> **REQUIRED ACTION**:
Whatever the lines below say, output them exactly.

> **EXERCISE INPUTS**:
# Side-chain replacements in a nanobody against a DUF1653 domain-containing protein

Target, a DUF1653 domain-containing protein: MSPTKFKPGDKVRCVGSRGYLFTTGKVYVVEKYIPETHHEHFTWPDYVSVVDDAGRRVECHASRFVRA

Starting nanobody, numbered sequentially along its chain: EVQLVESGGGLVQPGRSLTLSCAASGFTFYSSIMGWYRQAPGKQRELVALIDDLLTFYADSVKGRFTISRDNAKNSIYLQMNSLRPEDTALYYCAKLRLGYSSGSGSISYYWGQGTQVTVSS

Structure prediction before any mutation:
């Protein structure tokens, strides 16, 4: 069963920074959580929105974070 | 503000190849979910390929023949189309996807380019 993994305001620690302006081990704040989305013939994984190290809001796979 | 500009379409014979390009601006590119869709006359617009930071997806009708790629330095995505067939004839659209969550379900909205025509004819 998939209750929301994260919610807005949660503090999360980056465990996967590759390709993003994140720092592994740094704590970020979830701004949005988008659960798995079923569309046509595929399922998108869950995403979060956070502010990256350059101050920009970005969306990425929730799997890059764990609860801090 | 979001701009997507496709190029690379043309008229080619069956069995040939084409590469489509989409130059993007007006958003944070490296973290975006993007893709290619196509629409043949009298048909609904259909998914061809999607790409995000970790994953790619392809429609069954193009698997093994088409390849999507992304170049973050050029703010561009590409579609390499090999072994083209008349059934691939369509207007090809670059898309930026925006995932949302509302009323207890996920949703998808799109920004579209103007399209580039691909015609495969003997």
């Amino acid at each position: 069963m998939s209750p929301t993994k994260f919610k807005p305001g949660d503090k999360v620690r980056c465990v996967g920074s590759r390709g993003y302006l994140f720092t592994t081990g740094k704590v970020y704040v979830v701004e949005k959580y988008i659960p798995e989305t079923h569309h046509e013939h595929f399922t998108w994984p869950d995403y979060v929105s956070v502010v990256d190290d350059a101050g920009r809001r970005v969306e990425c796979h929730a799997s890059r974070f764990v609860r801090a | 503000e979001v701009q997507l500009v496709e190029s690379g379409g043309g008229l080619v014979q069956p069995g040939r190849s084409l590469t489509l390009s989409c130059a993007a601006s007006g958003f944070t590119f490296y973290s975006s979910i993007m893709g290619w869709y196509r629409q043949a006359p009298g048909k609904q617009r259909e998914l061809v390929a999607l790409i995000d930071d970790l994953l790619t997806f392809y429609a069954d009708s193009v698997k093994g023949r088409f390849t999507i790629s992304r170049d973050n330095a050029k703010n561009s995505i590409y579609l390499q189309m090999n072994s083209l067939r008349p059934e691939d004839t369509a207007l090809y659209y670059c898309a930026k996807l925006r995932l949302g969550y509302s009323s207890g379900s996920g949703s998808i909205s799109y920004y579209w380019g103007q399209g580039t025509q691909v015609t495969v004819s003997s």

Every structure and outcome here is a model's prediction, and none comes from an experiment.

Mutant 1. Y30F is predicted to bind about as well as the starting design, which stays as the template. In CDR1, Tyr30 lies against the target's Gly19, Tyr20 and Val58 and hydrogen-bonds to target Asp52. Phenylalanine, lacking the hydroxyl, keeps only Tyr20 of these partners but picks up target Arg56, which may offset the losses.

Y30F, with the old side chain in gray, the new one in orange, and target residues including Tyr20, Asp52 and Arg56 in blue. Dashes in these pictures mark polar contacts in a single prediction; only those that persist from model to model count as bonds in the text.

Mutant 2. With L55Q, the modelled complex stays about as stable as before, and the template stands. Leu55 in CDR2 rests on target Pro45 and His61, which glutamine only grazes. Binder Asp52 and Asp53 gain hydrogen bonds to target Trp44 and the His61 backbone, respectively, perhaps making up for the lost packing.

> **THE COMPLETED TASK**:
# Side-chain replacements in a nanobody against a DUF1653 domain-containing protein

Target, a DUF1653 domain-containing protein: MSPTKFKPGDKVRCVGSRGYLFTTGKVYVVEKYIPETHHEHFTWPDYVSVVDDAGRRVECHASRFVRA

Starting nanobody, numbered sequentially along its chain: EVQLVESGGGLVQPGRSLTLSCAASGFTFYSSIMGWYRQAPGKQRELVALIDDLLTFYADSVKGRFTISRDNAKNSIYLQMNSLRPEDTALYYCAKLRLGYSSGSGSISYYWGQGTQVTVSS

Structure prediction before any mutation:
């Protein structure tokens, strides 16, 4: 069963920074959580929105974070 | 503000190849979910390929023949189309996807380019 993994305001620690302006081990704040989305013939994984190290809001796979 | 500009379409014979390009601006590119869709006359617009930071997806009708790629330095995505067939004839659209969550379900909205025509004819 998939209750929301994260919610807005949660503090999360980056465990996967590759390709993003994140720092592994740094704590970020979830701004949005988008659960798995079923569309046509595929399922998108869950995403979060956070502010990256350059101050920009970005969306990425929730799997890059764990609860801090 | 979001701009997507496709190029690379043309008229080619069956069995040939084409590469489509989409130059993007007006958003944070490296973290975006993007893709290619196509629409043949009298048909609904259909998914061809999607790409995000970790994953790619392809429609069954193009698997093994088409390849999507992304170049973050050029703010561009590409579609390499090999072994083209008349059934691939369509207007090809670059898309930026925006995932949302509302009323207890996920949703998808799109920004579209103007399209580039691909015609495969003997």
């Amino acid at each position: 069963m998939s209750p929301t993994k994260f919610k807005p305001g949660d503090k999360v620690r980056c465990v996967g920074s590759r390709g993003y302006l994140f720092t592994t081990g740094k704590v970020y704040v979830v701004e949005k959580y988008i659960p798995e989305t079923h569309h046509e013939h595929f399922t998108w994984p869950d995403y979060v929105s956070v502010v990256d190290d350059a101050g920009r809001r970005v969306e990425c796979h929730a799997s890059r974070f764990v609860r801090a | 503000e979001v701009q997507l500009v496709e190029s690379g379409g043309g008229l080619v014979q069956p069995g040939r190849s084409l590469t489509l390009s989409c130059a993007a601006s007006g958003f944070t590119f490296y973290s975006s979910i993007m893709g290619w869709y196509r629409q043949a006359p009298g048909k609904q617009r259909e998914l061809v390929a999607l790409i995000d930071d970790l994953l790619t997806f392809y429609a069954d009708s193009v698997k093994g023949r088409f390849t999507i790629s992304r170049d973050n330095a050029k703010n561009s995505i590409y579609l390499q189309m090999n072994s083209l067939r008349p059934e691939d004839t369509a207007l090809y659209y670059c898309a930026k996807l925006r995932l949302g969550y509302s009323s207890g379900s996920g949703s998808i909205s799109y920004y579209w380019g103007q399209g580039t025509q691909v015609t495969v004819s003997s």

Every structure and outcome here is a model's prediction, and none comes from an experiment.

Mutant 1. Y30F is predicted to bind about as well as the starting design, which stays as the template. In CDR1, Tyr30 lies against the target's Gly19, Tyr20 and Val58 and hydrogen-bonds to target Asp52. Phenylalanine, lacking the hydroxyl, keeps only Tyr20 of these partners but picks up target Arg56, which may offset the losses.

Y30F, with the old side chain in gray, the new one in orange, and target residues including Tyr20, Asp52 and Arg56 in blue. Dashes in these pictures mark polar contacts in a single prediction; only those that persist from model to model count as bonds in the text.

Mutant 2. With L55Q, the modelled complex stays about as stable as before, and the template stands. Leu55 in CDR2 rests on target Pro45 and His61, which glutamine only grazes. Binder Asp52 and Asp53 gain hydrogen bonds to target Trp44 and the His61 backbone, respectively, perhaps making up for the lost packing.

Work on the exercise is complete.